• [Directions for this task]:
Copy each line that contains the string "near", taking them from the material.

** Material for the task follows **

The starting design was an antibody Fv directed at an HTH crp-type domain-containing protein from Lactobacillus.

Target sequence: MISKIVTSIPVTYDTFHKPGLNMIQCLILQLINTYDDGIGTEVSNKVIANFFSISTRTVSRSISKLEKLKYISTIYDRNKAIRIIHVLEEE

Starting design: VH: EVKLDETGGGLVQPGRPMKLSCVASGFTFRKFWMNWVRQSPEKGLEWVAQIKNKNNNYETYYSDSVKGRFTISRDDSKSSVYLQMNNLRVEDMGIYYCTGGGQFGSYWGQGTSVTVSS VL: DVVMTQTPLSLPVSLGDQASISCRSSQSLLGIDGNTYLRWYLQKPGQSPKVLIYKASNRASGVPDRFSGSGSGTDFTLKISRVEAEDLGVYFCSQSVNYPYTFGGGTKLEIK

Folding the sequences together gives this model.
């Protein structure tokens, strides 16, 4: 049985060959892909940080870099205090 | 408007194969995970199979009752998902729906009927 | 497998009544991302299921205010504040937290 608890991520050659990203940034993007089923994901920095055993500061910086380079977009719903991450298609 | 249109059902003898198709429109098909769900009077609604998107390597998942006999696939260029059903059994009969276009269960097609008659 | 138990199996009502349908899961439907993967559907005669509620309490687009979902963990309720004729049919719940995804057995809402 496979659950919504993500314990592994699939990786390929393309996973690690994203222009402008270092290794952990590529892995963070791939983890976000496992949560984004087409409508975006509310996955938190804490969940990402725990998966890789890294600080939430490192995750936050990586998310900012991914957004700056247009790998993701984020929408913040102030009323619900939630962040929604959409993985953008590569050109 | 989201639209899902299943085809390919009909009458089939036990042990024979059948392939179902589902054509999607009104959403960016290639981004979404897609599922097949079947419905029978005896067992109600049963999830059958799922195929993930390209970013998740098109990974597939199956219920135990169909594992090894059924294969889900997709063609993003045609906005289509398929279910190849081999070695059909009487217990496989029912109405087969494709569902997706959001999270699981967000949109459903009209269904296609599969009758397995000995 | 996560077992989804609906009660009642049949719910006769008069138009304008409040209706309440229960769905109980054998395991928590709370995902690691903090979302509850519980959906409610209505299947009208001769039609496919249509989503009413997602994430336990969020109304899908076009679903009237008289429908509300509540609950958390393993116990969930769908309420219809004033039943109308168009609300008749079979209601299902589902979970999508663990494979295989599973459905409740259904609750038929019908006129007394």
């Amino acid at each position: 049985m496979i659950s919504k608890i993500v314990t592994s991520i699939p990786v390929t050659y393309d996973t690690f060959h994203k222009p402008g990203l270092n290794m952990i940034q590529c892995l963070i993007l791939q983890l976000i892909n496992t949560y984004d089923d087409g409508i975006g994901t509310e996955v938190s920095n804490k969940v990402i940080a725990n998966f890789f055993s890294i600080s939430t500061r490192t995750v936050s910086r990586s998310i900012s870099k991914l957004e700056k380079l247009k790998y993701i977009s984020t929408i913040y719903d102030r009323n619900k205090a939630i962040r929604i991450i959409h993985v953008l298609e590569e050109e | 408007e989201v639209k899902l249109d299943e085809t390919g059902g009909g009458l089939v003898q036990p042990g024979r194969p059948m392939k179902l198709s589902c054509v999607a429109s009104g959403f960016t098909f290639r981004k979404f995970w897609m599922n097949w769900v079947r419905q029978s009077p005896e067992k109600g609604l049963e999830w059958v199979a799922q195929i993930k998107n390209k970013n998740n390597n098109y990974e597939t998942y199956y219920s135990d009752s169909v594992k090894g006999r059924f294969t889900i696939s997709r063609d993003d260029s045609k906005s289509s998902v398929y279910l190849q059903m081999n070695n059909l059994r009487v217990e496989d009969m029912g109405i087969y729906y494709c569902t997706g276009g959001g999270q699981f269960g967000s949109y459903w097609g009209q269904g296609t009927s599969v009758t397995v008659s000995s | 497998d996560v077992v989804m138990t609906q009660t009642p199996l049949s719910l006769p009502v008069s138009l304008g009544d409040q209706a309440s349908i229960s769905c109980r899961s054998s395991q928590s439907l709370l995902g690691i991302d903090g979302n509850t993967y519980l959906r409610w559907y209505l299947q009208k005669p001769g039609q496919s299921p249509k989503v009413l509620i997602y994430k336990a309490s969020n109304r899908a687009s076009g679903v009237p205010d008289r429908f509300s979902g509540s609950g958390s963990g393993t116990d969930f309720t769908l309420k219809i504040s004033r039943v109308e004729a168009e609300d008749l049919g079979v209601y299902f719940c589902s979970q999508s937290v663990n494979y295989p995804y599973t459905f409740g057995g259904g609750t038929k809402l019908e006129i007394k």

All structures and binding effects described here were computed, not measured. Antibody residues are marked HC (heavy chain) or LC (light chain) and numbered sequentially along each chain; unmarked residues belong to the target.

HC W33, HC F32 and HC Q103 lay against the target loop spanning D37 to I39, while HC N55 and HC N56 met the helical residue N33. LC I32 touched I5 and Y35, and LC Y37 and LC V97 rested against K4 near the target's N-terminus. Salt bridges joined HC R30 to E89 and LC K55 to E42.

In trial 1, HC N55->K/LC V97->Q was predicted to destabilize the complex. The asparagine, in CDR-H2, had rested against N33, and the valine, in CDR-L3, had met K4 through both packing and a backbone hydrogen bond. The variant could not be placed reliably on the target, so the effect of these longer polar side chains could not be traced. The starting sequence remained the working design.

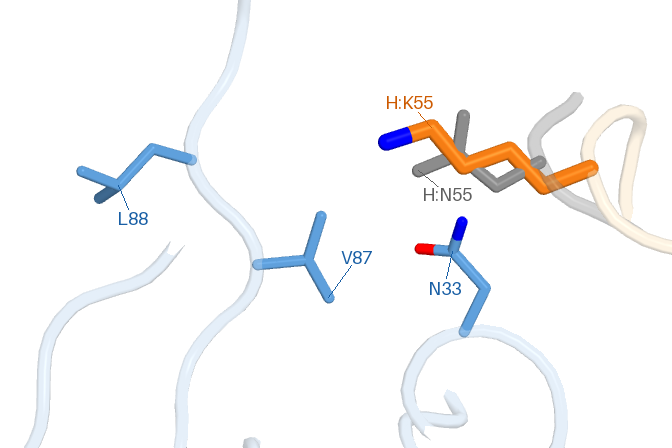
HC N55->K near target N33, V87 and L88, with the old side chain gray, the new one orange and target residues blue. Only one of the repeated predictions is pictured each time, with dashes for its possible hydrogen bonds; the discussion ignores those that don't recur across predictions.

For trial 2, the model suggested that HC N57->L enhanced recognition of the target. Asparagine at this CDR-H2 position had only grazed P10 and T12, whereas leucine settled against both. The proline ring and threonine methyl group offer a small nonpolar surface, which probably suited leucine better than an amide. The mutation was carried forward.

** End of Material for the task **

• [Result of the exercise]:
HC W33, HC F32 and HC Q103 lay against the target loop spanning D37 to I39, while HC N55 and HC N56 met the helical residue N33. LC I32 touched I5 and Y35, and LC Y37 and LC V97 rested against K4 near the target's N-terminus. Salt bridges joined HC R30 to E89 and LC K55 to E42.
HC N55->K near target N33, V87 and L88, with the old side chain gray, the new one orange and target residues blue. Only one of the repeated predictions is pictured each time, with dashes for its possible hydrogen bonds; the discussion ignores those that don't recur across predictions.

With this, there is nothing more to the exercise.